### What to work on
In the entries below, find the line with "Researcher: Would the" and the line with "Threonine 57 to tryptophan, with"; copy them and every line between them exactly, but not the pictures.

### Records for the exercise
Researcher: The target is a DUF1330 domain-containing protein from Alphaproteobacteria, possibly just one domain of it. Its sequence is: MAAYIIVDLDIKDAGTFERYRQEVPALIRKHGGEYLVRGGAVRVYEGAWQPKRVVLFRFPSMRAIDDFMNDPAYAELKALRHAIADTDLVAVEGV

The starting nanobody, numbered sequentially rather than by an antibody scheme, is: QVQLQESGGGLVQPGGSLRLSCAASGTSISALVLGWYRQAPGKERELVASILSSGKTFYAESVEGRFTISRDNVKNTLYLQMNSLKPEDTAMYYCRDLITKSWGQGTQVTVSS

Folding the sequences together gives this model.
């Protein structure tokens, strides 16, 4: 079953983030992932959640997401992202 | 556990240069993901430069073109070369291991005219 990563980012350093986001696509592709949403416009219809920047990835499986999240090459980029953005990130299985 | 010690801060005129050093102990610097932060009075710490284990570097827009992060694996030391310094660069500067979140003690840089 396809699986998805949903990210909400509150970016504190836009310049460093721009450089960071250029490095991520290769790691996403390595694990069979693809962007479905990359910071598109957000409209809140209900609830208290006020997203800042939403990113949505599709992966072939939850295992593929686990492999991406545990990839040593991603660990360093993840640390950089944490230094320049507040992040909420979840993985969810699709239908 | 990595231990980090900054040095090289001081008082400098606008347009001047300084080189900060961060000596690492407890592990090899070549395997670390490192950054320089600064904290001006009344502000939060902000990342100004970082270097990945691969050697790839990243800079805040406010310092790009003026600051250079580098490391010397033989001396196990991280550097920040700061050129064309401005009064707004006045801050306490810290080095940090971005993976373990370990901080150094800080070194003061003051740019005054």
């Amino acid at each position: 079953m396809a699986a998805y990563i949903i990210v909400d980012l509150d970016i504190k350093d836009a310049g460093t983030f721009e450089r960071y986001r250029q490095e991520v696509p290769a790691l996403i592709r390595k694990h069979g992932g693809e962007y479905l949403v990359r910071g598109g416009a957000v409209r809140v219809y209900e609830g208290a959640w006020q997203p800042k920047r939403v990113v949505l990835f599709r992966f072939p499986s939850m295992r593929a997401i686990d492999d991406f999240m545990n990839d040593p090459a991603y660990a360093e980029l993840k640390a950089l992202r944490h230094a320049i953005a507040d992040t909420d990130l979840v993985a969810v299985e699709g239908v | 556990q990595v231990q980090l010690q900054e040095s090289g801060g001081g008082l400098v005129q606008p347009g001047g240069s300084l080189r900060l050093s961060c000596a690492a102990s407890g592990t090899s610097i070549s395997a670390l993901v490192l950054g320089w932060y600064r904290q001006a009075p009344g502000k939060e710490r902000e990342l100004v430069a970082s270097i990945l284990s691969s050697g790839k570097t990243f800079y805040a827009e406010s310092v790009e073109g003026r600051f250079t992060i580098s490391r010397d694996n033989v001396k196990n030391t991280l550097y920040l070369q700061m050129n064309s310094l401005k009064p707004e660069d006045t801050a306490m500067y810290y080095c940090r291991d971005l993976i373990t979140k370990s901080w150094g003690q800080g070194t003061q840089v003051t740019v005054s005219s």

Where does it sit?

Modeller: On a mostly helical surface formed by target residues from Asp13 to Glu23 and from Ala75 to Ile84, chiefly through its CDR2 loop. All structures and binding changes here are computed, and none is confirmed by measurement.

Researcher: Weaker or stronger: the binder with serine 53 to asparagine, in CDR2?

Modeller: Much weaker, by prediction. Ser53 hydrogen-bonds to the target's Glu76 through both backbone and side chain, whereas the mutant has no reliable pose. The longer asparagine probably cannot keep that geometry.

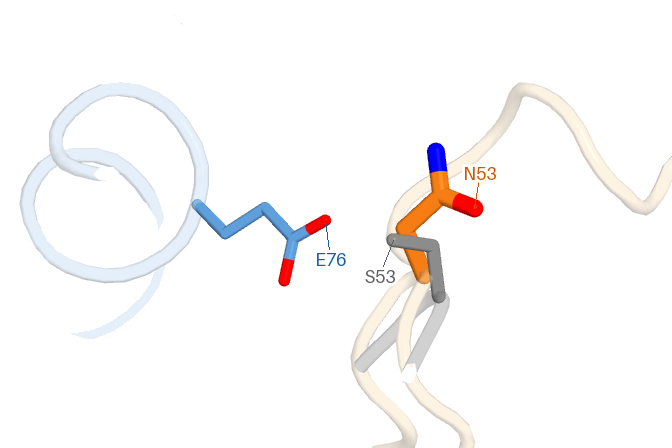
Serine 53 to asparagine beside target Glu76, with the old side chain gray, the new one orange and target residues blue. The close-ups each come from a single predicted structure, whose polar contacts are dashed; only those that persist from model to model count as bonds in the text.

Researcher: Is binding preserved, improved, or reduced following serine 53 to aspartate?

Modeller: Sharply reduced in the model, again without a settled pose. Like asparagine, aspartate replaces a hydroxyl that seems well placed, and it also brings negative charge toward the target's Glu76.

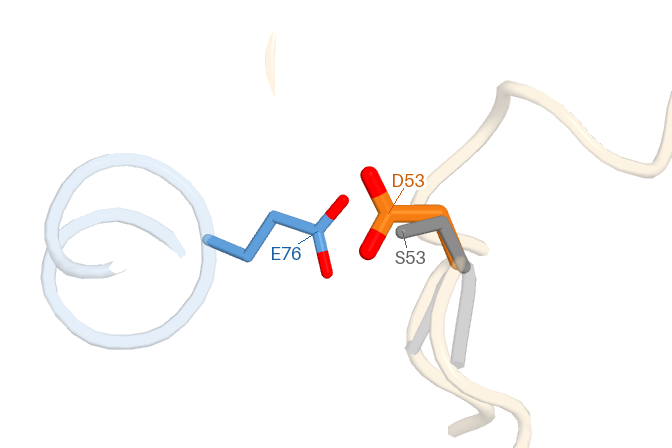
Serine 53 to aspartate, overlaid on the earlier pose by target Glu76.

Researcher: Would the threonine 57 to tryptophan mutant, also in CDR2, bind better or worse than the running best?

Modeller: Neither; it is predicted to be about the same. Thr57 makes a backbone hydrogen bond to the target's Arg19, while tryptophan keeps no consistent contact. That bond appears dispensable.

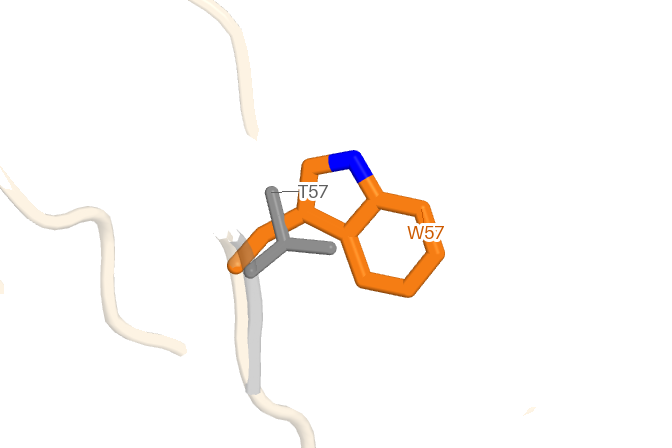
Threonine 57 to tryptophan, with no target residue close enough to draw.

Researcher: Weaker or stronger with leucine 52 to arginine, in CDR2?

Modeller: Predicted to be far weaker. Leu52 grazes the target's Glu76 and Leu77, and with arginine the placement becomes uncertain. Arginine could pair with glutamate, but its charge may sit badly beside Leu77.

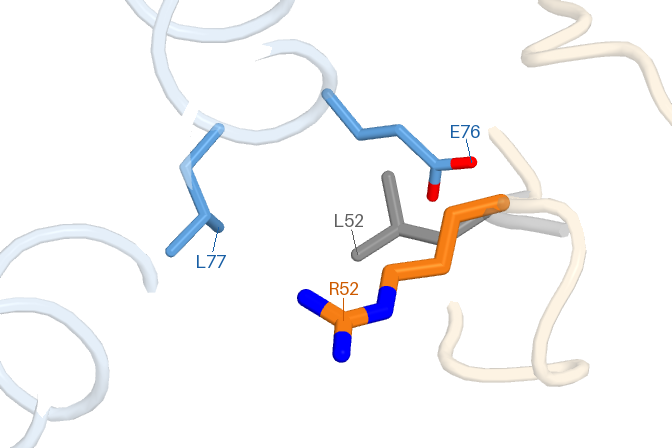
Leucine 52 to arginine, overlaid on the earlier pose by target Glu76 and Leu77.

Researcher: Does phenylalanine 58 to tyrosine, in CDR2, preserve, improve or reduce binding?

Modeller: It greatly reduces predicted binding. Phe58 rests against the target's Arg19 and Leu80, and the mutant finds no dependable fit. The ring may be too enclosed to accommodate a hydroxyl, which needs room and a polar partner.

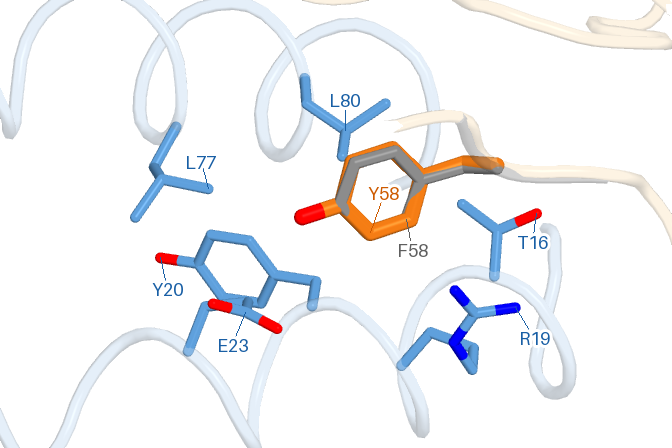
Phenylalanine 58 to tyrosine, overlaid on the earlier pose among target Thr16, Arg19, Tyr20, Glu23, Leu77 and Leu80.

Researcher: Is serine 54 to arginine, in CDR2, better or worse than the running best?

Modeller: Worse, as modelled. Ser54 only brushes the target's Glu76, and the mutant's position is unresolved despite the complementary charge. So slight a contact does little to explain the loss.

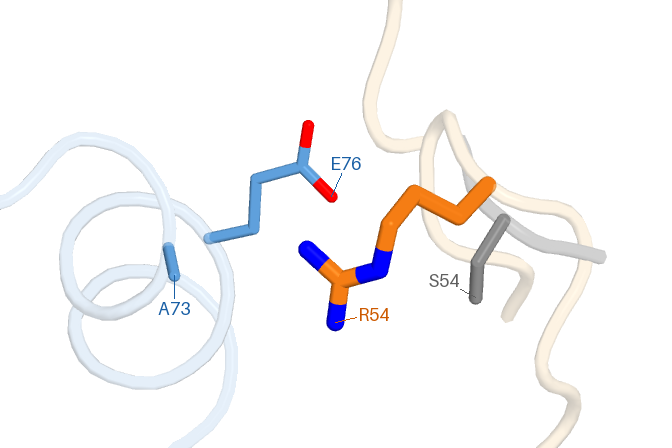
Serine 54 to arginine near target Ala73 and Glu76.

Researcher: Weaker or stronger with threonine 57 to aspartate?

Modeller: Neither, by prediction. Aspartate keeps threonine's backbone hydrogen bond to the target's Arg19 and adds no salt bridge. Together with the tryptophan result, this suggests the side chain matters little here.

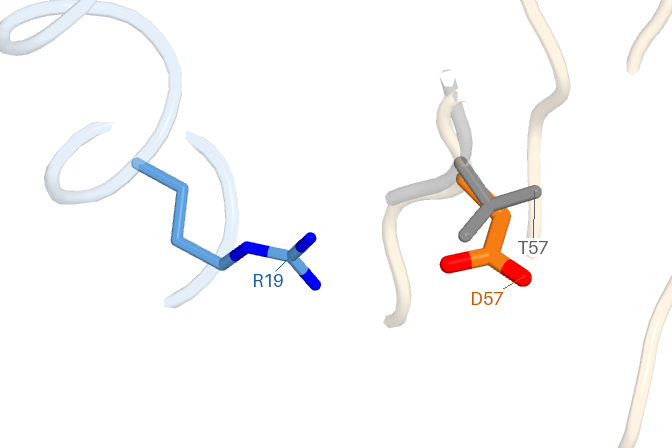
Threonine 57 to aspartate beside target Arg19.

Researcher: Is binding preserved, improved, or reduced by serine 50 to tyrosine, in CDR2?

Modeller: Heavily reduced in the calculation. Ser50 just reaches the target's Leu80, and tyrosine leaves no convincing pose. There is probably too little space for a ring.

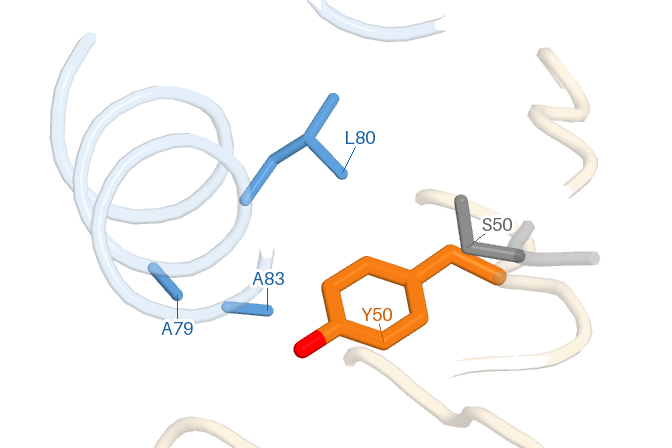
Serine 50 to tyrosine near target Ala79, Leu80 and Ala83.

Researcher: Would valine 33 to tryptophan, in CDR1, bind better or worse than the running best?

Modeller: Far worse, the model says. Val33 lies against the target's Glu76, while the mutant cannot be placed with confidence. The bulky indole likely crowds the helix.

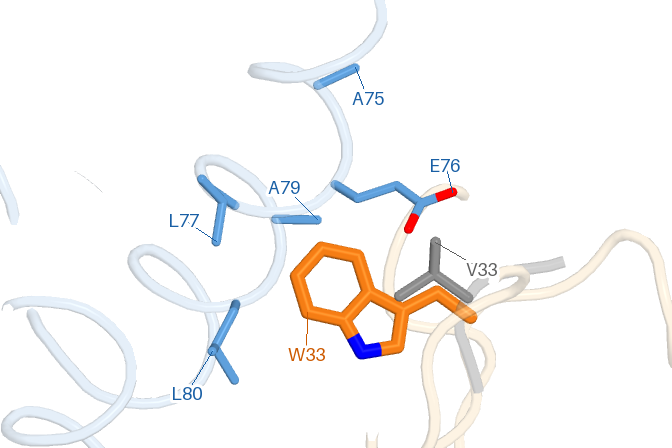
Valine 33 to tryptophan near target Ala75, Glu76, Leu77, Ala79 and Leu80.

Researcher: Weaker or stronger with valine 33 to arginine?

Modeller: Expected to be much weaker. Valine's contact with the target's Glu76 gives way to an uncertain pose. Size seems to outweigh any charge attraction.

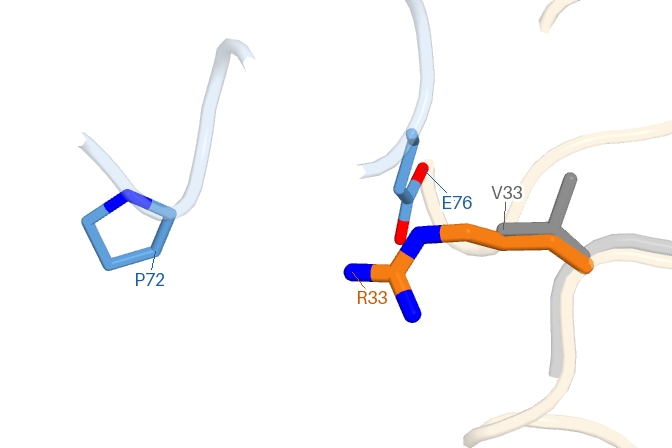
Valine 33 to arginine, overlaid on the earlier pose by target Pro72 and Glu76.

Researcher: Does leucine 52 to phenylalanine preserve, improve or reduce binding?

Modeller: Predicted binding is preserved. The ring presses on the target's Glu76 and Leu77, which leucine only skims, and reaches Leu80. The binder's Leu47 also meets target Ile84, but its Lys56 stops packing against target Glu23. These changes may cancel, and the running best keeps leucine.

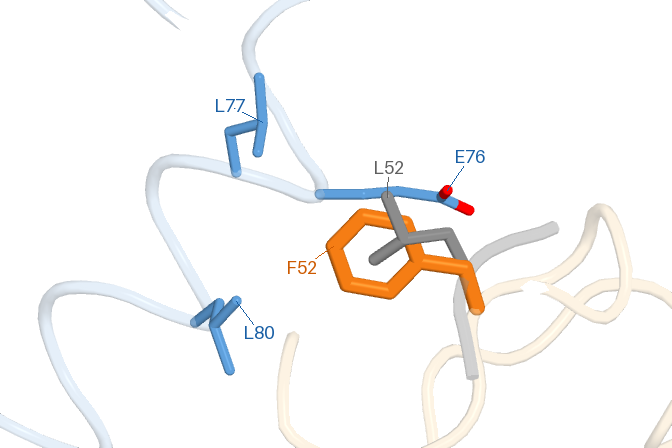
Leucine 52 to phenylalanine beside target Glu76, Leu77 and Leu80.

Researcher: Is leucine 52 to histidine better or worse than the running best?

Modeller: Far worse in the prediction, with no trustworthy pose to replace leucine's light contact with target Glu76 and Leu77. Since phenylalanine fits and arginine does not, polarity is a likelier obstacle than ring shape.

### Problem solution
Researcher: Would the threonine 57 to tryptophan mutant, also in CDR2, bind better or worse than the running best?

Modeller: Neither; it is predicted to be about the same. Thr57 makes a backbone hydrogen bond to the target's Arg19, while tryptophan keeps no consistent contact. That bond appears dispensable.

Threonine 57 to tryptophan, with no target residue close enough to draw.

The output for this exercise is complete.